START DATA FOR THIS TASK

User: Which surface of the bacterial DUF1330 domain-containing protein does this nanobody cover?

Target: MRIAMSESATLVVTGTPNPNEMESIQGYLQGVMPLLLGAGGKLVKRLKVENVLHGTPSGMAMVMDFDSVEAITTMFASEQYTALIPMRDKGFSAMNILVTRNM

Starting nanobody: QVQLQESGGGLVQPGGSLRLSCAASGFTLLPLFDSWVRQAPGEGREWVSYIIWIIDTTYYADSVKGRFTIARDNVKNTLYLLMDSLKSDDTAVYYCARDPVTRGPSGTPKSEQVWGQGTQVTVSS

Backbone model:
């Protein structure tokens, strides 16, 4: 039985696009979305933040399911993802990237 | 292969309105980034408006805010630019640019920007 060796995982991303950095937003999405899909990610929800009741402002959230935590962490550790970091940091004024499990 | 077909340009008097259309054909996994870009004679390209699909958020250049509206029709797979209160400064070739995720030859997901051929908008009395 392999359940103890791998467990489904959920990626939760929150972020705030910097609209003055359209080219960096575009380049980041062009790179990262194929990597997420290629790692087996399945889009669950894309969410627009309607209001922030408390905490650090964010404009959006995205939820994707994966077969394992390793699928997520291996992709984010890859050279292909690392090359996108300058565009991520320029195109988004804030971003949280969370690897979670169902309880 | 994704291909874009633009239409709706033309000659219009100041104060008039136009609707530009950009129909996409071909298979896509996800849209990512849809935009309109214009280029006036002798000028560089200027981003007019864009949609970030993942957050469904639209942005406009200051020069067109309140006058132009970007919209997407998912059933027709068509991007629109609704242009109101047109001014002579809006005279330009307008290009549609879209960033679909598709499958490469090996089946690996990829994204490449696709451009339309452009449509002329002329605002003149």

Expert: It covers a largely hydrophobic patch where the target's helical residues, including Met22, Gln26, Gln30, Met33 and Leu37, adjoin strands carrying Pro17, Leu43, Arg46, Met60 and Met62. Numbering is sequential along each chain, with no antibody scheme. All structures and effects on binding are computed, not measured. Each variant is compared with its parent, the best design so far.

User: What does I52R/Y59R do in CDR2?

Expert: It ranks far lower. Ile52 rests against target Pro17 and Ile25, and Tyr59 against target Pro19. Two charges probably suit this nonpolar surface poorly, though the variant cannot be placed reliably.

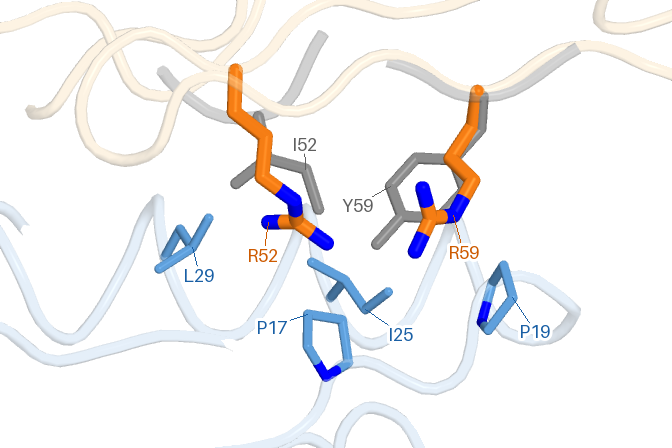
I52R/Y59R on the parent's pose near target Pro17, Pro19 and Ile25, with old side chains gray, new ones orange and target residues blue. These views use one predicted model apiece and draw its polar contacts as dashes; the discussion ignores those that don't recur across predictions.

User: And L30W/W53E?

END DATA FOR THIS TASK

WORK REQUIRED => The expected output is the exact run of lines from the start of the entries through the line with "Expert: It covers", inclusive.

SOLUTION BELOW =>
User: Which surface of the bacterial DUF1330 domain-containing protein does this nanobody cover?

Target: MRIAMSESATLVVTGTPNPNEMESIQGYLQGVMPLLLGAGGKLVKRLKVENVLHGTPSGMAMVMDFDSVEAITTMFASEQYTALIPMRDKGFSAMNILVTRNM

Starting nanobody: QVQLQESGGGLVQPGGSLRLSCAASGFTLLPLFDSWVRQAPGEGREWVSYIIWIIDTTYYADSVKGRFTIARDNVKNTLYLLMDSLKSDDTAVYYCARDPVTRGPSGTPKSEQVWGQGTQVTVSS

Backbone model:
């Protein structure tokens, strides 16, 4: 039985696009979305933040399911993802990237 | 292969309105980034408006805010630019640019920007 060796995982991303950095937003999405899909990610929800009741402002959230935590962490550790970091940091004024499990 | 077909340009008097259309054909996994870009004679390209699909958020250049509206029709797979209160400064070739995720030859997901051929908008009395 392999359940103890791998467990489904959920990626939760929150972020705030910097609209003055359209080219960096575009380049980041062009790179990262194929990597997420290629790692087996399945889009669950894309969410627009309607209001922030408390905490650090964010404009959006995205939820994707994966077969394992390793699928997520291996992709984010890859050279292909690392090359996108300058565009991520320029195109988004804030971003949280969370690897979670169902309880 | 994704291909874009633009239409709706033309000659219009100041104060008039136009609707530009950009129909996409071909298979896509996800849209990512849809935009309109214009280029006036002798000028560089200027981003007019864009949609970030993942957050469904639209942005406009200051020069067109309140006058132009970007919209997407998912059933027709068509991007629109609704242009109101047109001014002579809006005279330009307008290009549609879209960033679909598709499958490469090996089946690996990829994204490449696709451009339309452009449509002329002329605002003149």

Expert: It covers a largely hydrophobic patch where the target's helical residues, including Met22, Gln26, Gln30, Met33 and Leu37, adjoin strands carrying Pro17, Leu43, Arg46, Met60 and Met62. Numbering is sequential along each chain, with no antibody scheme. All structures and effects on binding are computed, not measured. Each variant is compared with its parent, the best design so far.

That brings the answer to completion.